What I seek is more closely demonstrated starting at 2:15 in this video. In brief, time keeps running and the graph scrolls to the right. There are multiple circles, each rotating at angular frequency $$\omega$$, $$2 \omega$$, ..., and appropriate phases, all added together to approximate the target function.

Specifically I seek a Manipulate with the following features:

• A pulldown menu with perhaps 10 leading periodic functions (sine, square, triangle, ramp left, ramp right, rectified sine, ...
• A selector button list for the number $$n$$ (from $$n = 1$$ to $$n = 15$$) of Fourier components to be included in the approximation
• a scrolling graph of the selected target function (sine, square, ...) and the trace of the Fourier series including just the first (selected) $$n$$ components
• a two-dimensional graph at the left showing the trajectory of the tip of the chain of rotating vectors. (All this should be clear from the video clip.)

You will need to know the Fourier series coefficients for each target function in order to create each graph. Ideally, these coefficients will be computed using FourierSeries or other appropriate function.

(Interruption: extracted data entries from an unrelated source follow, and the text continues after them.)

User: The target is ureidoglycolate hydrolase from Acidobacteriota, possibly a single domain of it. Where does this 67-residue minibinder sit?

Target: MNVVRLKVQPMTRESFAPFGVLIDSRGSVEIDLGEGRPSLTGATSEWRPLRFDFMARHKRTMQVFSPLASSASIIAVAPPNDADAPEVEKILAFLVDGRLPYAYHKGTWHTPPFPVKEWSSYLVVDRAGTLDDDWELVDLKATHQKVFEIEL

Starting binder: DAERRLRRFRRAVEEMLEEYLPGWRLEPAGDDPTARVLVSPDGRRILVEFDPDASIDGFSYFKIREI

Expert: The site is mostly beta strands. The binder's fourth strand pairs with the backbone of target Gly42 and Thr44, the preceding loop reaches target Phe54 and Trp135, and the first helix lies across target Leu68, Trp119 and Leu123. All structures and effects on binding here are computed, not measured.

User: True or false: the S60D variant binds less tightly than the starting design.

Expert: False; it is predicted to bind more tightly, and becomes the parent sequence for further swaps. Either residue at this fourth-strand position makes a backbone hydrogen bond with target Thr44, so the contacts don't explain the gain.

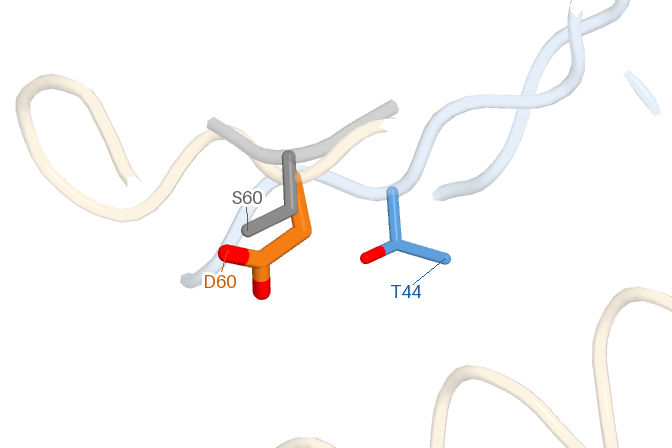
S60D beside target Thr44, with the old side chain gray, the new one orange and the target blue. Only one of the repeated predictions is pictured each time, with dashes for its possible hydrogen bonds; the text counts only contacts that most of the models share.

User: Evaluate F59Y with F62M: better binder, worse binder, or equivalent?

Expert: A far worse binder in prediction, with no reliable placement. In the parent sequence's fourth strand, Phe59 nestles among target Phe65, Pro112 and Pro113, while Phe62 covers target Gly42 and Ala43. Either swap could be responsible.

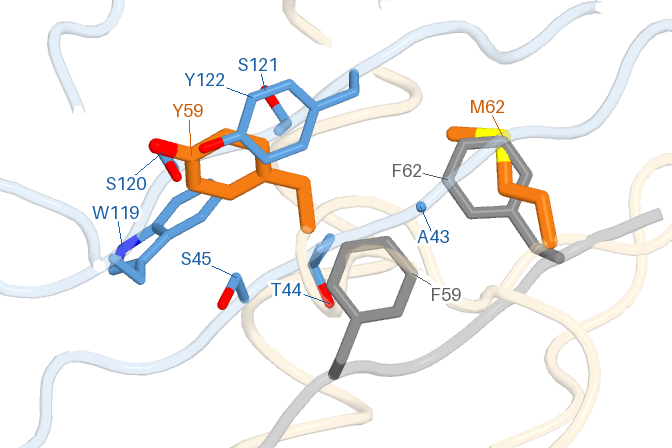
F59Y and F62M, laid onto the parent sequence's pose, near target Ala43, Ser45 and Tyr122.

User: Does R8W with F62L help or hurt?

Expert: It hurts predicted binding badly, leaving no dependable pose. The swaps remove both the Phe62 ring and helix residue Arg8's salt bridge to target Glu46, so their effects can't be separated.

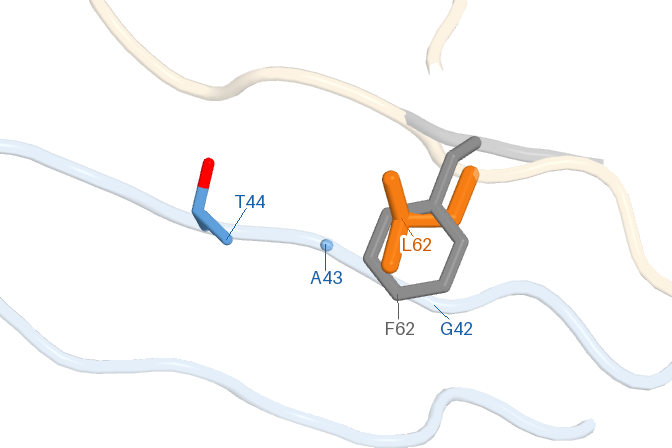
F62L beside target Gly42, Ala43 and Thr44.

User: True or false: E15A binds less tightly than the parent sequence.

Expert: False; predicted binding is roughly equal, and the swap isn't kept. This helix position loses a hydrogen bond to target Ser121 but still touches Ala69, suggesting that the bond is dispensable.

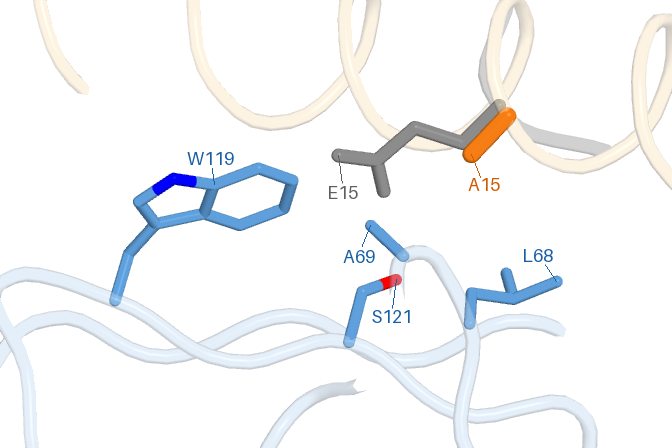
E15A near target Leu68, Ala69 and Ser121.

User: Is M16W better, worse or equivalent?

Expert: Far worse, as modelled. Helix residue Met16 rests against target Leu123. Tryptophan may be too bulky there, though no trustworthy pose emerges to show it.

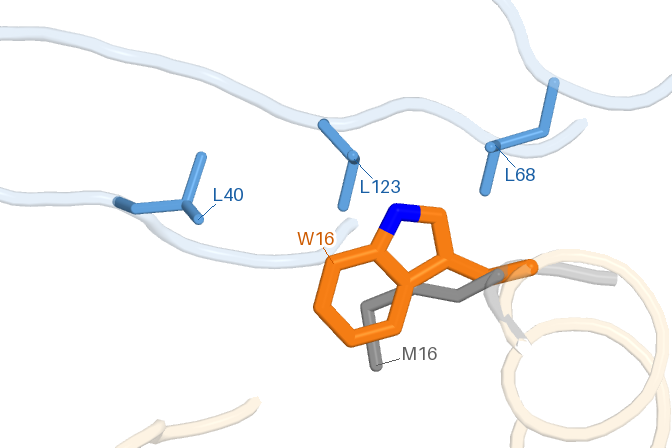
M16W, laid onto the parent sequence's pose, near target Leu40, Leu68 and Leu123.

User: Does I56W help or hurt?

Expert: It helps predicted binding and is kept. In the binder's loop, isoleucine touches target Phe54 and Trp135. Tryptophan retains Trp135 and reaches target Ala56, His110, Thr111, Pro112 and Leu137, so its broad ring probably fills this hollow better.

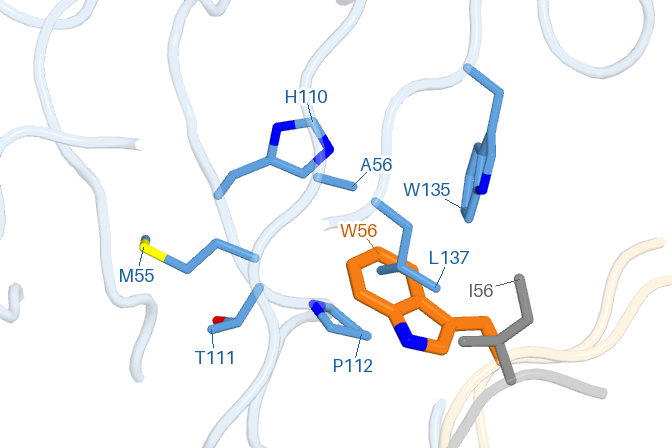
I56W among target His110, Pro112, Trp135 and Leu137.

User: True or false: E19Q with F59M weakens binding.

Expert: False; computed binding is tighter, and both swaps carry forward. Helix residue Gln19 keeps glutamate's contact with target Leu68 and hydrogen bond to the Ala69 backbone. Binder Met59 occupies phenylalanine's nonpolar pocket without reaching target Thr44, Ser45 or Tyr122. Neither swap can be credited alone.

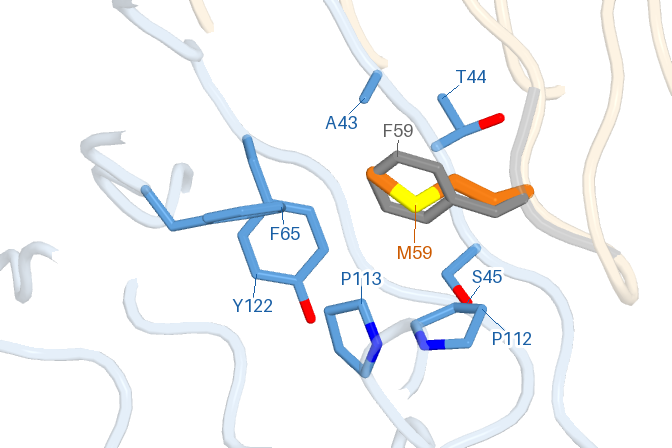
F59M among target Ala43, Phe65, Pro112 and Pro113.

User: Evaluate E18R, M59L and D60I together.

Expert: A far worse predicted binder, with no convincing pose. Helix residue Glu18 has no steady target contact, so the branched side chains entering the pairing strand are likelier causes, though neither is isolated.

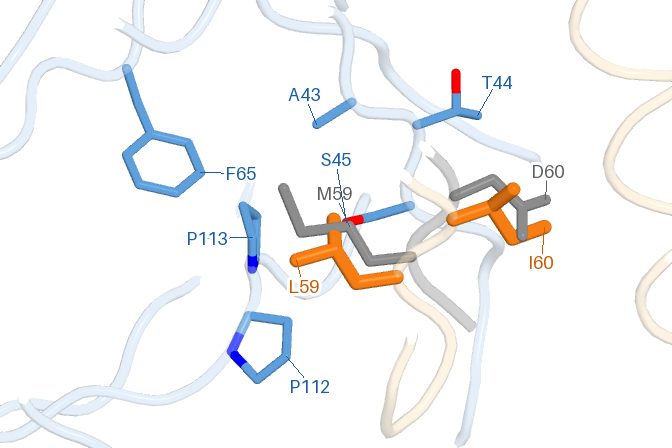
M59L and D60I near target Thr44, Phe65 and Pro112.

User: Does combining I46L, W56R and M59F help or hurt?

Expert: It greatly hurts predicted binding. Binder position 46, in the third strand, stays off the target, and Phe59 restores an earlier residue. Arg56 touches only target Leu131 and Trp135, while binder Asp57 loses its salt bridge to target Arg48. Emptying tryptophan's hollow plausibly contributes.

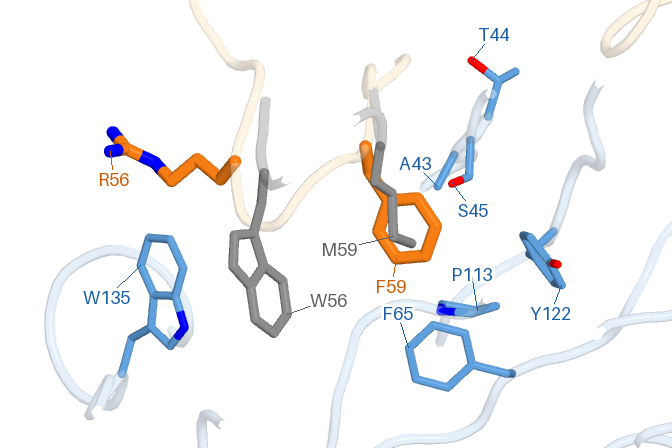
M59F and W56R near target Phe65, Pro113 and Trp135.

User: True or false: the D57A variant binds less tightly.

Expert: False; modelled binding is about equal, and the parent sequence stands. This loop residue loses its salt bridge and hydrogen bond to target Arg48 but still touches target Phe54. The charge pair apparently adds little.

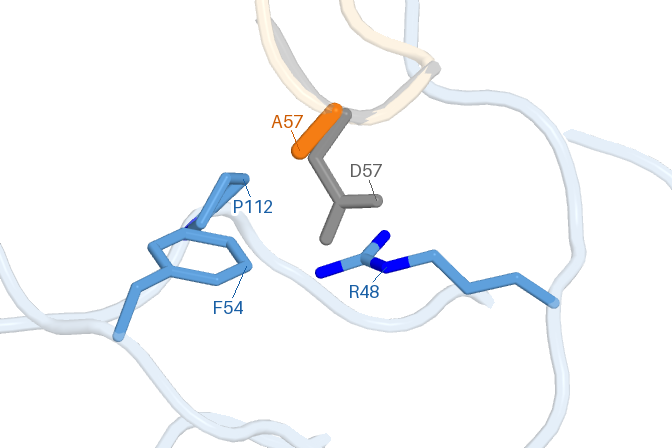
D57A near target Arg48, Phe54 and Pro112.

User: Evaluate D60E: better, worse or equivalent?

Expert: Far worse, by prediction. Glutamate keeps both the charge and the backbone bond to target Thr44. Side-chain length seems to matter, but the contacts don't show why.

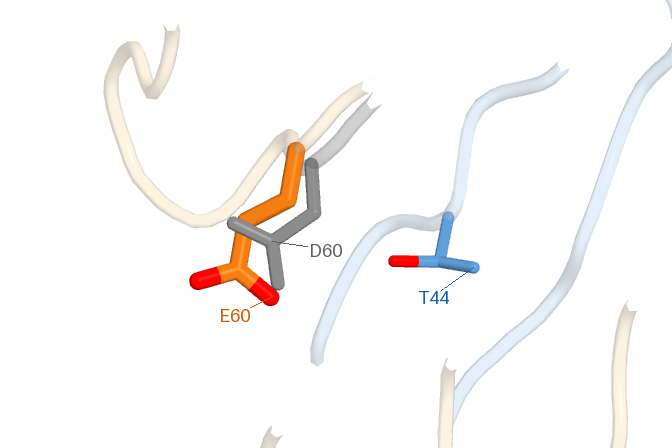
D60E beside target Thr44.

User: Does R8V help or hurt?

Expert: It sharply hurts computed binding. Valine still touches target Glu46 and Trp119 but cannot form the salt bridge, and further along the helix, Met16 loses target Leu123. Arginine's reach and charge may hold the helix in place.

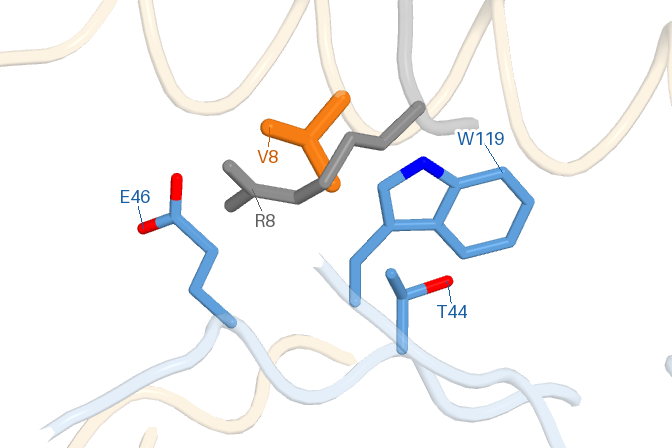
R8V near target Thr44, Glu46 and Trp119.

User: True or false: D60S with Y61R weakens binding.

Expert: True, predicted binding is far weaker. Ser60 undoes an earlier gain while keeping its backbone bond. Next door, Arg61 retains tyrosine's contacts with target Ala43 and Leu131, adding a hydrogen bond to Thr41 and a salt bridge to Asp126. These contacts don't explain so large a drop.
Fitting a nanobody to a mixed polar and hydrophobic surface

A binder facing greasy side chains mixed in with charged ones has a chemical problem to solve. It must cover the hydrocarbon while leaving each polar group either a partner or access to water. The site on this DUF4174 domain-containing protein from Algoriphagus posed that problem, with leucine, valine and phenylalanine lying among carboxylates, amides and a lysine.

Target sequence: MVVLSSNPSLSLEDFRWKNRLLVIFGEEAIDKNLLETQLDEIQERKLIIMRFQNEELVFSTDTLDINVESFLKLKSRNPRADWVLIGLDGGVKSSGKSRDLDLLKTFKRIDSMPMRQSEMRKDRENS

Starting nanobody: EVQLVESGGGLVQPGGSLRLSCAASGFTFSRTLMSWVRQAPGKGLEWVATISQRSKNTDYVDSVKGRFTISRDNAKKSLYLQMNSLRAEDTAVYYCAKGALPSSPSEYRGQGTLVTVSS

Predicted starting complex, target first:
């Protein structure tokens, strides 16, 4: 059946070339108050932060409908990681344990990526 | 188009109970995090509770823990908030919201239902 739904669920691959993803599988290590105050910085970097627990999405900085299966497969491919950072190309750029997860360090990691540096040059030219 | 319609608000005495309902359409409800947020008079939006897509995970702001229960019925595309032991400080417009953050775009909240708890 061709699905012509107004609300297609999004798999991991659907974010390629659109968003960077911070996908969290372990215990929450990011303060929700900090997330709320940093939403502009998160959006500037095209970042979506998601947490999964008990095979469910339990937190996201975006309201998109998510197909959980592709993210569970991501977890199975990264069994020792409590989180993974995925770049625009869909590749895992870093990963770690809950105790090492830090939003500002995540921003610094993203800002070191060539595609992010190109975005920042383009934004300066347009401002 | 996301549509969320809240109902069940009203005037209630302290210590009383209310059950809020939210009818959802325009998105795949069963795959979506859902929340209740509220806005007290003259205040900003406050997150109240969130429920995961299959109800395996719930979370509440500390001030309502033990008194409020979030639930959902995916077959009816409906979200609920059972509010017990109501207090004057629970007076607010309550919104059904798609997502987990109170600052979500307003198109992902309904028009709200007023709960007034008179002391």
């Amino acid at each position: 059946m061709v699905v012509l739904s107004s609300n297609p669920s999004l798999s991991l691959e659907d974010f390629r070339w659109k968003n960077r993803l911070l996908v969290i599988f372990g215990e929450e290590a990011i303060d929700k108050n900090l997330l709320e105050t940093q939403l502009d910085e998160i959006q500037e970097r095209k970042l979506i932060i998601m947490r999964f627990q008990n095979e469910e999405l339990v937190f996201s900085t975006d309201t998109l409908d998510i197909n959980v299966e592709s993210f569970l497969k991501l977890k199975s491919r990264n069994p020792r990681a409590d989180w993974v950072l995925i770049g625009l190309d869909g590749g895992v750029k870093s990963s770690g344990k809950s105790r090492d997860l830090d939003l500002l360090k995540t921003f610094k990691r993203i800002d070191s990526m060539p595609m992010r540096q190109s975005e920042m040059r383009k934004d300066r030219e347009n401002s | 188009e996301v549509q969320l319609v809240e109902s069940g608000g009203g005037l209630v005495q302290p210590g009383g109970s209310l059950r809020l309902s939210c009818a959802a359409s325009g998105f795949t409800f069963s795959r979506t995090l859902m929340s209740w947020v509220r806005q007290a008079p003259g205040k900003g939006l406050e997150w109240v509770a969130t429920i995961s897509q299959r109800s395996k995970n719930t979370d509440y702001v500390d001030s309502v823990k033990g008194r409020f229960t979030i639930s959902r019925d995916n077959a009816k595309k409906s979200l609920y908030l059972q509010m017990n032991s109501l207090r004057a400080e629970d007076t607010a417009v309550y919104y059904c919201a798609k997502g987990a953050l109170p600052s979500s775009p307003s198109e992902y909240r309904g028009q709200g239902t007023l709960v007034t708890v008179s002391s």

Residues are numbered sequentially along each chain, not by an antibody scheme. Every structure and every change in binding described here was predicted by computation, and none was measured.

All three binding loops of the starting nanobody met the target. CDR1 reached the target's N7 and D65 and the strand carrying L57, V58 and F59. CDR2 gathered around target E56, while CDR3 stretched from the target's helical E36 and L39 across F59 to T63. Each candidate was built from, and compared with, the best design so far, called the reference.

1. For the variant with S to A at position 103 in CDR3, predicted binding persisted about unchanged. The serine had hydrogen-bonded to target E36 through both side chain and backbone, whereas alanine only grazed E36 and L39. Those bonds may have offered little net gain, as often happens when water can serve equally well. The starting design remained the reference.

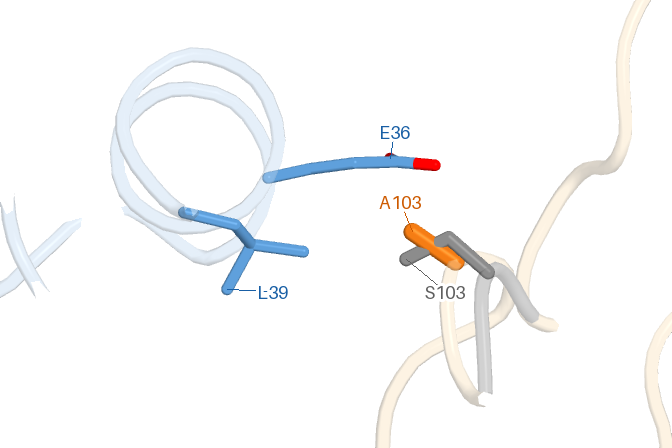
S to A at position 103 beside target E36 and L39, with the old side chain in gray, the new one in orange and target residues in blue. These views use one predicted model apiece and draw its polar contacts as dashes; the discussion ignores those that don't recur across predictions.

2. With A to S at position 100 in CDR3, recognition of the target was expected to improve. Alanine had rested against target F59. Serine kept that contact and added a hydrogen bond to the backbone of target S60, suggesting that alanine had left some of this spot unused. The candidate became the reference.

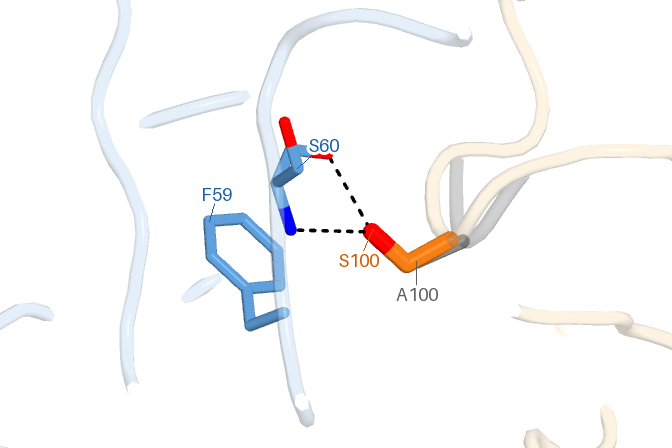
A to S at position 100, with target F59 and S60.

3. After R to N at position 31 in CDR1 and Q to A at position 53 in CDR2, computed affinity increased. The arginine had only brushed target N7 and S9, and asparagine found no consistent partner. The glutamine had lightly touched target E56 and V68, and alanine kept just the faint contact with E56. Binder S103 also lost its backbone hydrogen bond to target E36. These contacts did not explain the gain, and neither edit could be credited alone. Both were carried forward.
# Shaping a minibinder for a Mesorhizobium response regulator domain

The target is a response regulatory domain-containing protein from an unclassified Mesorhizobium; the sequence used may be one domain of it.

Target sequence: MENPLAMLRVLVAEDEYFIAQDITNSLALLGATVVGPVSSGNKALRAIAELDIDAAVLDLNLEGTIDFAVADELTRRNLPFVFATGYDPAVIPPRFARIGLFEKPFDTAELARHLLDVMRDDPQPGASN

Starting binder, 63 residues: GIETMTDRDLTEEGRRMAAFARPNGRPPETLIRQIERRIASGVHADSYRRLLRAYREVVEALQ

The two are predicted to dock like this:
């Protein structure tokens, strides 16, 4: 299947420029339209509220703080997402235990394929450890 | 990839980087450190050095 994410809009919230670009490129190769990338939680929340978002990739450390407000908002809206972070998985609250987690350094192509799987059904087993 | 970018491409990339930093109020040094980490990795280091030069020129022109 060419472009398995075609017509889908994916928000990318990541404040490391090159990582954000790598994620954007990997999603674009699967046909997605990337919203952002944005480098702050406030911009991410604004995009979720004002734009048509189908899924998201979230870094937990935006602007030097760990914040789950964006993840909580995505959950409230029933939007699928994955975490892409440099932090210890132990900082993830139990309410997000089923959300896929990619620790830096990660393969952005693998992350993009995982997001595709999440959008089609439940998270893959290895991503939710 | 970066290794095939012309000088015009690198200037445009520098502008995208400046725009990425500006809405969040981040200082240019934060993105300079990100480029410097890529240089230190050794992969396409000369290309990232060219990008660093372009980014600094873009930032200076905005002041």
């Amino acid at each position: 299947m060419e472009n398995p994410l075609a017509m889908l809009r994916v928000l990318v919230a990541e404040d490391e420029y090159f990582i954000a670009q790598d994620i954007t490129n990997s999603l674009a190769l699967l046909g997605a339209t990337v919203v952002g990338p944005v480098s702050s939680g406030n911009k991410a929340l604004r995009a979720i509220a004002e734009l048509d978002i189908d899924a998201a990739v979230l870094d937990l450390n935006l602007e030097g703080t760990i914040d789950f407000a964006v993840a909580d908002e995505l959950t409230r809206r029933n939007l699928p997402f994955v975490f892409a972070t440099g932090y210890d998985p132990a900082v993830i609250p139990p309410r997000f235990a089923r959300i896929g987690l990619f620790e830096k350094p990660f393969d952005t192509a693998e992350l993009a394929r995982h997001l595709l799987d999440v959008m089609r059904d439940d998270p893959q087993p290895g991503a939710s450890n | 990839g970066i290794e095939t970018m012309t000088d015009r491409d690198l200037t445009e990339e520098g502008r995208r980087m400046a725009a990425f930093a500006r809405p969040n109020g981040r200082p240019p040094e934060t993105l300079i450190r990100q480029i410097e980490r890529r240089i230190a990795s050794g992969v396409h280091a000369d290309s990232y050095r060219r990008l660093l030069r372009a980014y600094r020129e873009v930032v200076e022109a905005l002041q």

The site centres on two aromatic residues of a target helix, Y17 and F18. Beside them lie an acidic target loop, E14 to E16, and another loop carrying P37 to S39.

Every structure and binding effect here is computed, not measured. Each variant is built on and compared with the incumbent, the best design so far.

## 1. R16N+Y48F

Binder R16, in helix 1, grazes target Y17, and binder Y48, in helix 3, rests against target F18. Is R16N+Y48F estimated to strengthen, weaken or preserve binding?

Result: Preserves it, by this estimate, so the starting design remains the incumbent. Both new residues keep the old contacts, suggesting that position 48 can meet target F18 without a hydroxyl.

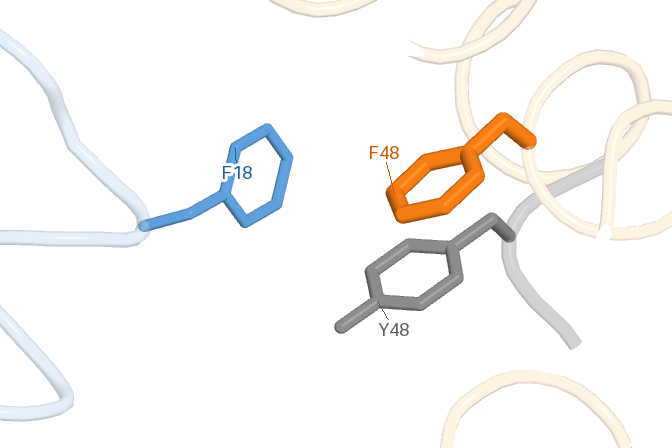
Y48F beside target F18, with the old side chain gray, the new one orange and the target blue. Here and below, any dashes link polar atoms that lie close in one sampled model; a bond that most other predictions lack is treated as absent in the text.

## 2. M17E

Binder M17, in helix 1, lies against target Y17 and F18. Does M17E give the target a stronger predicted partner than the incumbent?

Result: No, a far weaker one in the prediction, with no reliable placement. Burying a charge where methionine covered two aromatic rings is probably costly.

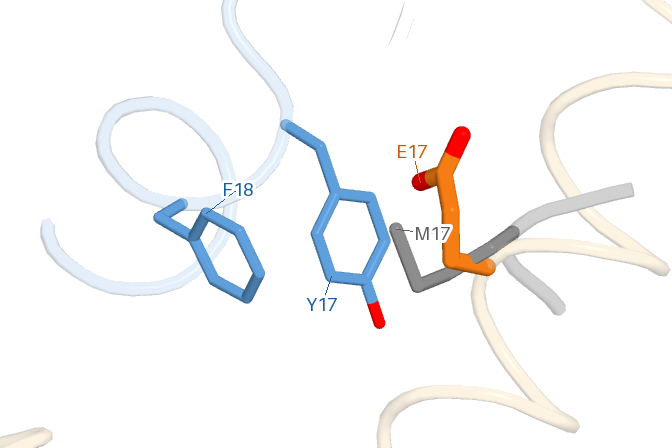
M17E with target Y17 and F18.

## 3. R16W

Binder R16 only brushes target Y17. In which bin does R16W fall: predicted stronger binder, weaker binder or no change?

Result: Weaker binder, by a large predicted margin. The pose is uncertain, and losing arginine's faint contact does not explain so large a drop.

I started programming this and got bogged down in the graphics and more. Here is a start:

    Manipulate[
Row[{Graphics[{Darker[Green], Circle[{0, 0}, 2],
Black, Line[{{0, 0}, 2 {Cos[2 \[Pi] t], Sin[2 \[Pi] t]}}],
Red, Line[{2 {Cos[2 \[Pi] t], Sin[2 \[Pi] t]}, {2,
2 Sin[2 \[Pi] t]}}]}, ImageSize -> 300],
Plot[{-Sin[2 \[Pi] x], -SquareWave[x]}, {x, -t, -t + 1},
PlotStyle -> {Red, Blue},
Exclusions -> None,
PlotRange -> {-1.1, 1.1}, AxesOrigin -> {-t, 0},
ImageSize -> 500]}],
{t, 0, 20, AnimationRate -> .3, Appearance -> "Open"},
{{n, 1, "components"}, 1, 15, 1, ControlType -> SetterBar},
{{f, "sine", "function"}, {"sine", "square", "ramp left",
"ramp right", "pulse train"}, ControlType -> PopupMenu}]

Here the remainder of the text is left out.